Neocities is a commercial web hosting service for static pages. It offers 1 GB of storage space, 200 GB of bandwidth for free sites and no server-side scripting for both paid and free subscriptions. The service's expressed goal is to "revive the support of free web hosting of the now-defunct GeoCities". Neocities was launched in 2013 by Kyle Drake. As of May 25, 2026, it has hosted more than 1,763,200 sites. The service is powered by an open-source backend provided under the FreeBSD license.

== History ==
Neocities was created by Kyle Drake on May 23, 2013, and launched on June 28, 2013, offering 10 megabytes of file storage for every user. It initially served as an archive for sites previously hosted on GeoCities before the latter's shutdown.

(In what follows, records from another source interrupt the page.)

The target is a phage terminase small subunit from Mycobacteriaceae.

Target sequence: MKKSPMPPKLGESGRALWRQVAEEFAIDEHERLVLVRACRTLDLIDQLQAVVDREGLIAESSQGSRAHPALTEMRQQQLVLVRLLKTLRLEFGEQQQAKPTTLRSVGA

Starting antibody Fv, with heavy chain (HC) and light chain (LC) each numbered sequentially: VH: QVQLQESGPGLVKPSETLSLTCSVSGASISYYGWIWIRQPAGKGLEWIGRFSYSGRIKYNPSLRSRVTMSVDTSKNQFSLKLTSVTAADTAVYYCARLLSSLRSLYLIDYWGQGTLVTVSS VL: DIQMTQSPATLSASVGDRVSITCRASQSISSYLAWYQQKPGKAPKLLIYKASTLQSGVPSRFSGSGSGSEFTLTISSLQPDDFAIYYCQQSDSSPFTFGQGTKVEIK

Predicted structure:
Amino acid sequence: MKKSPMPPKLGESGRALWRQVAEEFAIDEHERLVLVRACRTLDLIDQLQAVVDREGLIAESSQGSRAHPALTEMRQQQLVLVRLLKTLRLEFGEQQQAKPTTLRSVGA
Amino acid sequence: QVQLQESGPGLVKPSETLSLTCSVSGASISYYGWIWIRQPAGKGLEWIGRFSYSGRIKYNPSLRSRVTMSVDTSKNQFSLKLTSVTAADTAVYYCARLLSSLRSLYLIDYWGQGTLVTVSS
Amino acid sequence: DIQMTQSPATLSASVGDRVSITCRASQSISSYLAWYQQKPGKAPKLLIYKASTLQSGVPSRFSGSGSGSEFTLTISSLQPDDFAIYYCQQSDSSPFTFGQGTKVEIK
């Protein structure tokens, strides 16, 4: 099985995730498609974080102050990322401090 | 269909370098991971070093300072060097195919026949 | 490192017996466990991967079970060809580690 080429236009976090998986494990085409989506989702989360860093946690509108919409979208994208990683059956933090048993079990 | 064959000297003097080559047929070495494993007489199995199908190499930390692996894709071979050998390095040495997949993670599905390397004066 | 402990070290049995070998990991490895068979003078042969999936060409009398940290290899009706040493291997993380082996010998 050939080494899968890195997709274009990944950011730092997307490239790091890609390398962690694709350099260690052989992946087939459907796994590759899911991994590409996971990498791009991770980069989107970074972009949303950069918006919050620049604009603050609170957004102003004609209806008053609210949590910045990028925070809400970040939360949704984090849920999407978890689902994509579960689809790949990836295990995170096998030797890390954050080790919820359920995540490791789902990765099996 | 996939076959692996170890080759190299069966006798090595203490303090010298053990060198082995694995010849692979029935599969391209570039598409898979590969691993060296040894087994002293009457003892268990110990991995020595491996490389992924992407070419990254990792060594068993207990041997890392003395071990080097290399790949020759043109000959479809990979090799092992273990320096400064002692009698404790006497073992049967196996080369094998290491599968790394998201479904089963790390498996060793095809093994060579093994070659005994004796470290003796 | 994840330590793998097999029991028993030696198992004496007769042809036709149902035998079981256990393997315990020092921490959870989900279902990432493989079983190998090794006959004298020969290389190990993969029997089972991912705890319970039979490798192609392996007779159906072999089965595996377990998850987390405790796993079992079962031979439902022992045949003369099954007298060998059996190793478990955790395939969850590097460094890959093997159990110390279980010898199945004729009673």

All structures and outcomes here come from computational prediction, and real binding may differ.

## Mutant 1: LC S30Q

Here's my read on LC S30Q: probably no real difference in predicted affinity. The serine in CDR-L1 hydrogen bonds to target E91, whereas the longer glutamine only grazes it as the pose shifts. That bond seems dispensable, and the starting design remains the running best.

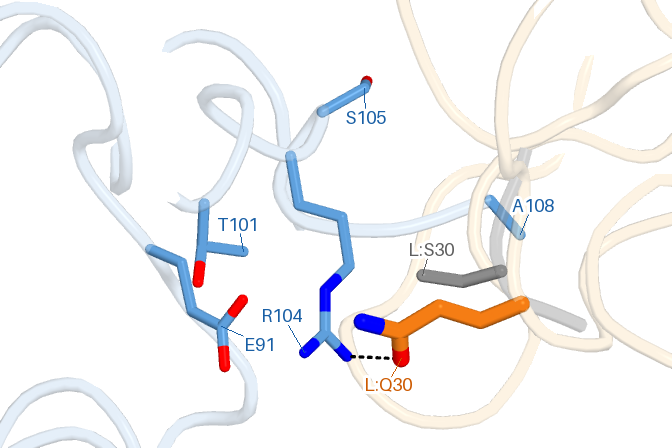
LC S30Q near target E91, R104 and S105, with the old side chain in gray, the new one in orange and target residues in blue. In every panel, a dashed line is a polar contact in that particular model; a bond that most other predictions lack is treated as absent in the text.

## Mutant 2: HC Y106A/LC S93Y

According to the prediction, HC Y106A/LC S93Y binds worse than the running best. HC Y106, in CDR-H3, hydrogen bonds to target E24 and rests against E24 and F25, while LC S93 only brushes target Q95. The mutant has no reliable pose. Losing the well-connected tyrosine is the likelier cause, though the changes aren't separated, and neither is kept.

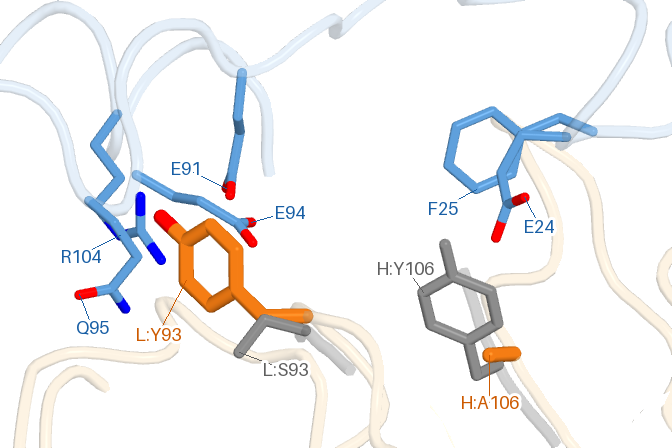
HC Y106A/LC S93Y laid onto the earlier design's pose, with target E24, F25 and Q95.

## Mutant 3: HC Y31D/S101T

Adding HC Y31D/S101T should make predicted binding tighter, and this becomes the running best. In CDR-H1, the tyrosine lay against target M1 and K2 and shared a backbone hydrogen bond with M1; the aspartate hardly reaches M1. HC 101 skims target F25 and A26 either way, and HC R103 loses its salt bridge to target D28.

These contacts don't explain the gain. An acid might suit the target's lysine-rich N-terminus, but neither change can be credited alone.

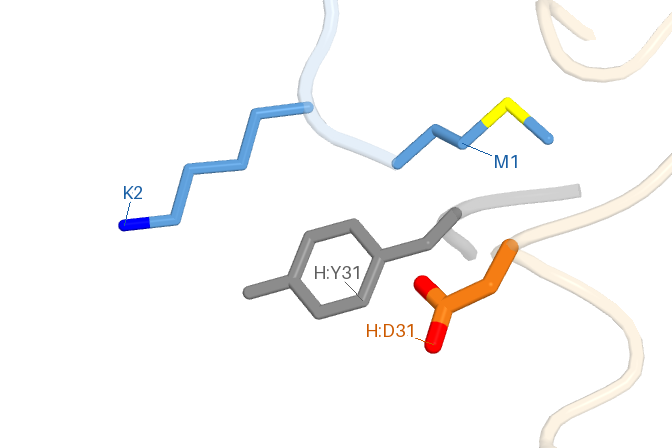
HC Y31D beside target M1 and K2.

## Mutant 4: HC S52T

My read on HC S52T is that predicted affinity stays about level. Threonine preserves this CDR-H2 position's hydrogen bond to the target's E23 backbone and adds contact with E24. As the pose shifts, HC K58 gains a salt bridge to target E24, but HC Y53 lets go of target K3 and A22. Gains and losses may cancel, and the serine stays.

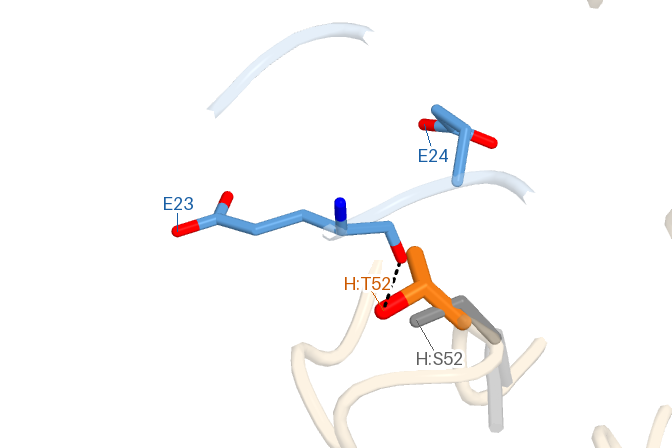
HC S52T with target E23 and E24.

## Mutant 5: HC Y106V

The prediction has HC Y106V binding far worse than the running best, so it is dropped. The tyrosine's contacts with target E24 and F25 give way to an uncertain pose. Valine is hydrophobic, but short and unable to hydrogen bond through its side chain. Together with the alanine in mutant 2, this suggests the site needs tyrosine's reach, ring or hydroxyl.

On May 8, 2014, Neocities announced that it would limit the bandwidth speed of the FCC headquarters to early dial-up modem speeds as a protest against FCC's stance on net neutrality. This protest received wide attention and lasted until February 2, 2015.

The service hosted about 55,000 to 57,000 sites in 2015, which had risen to over 460,000 by 2022, and 615,700 by 2023. On February 10, 2025, Neocities reached over one million hosted sites.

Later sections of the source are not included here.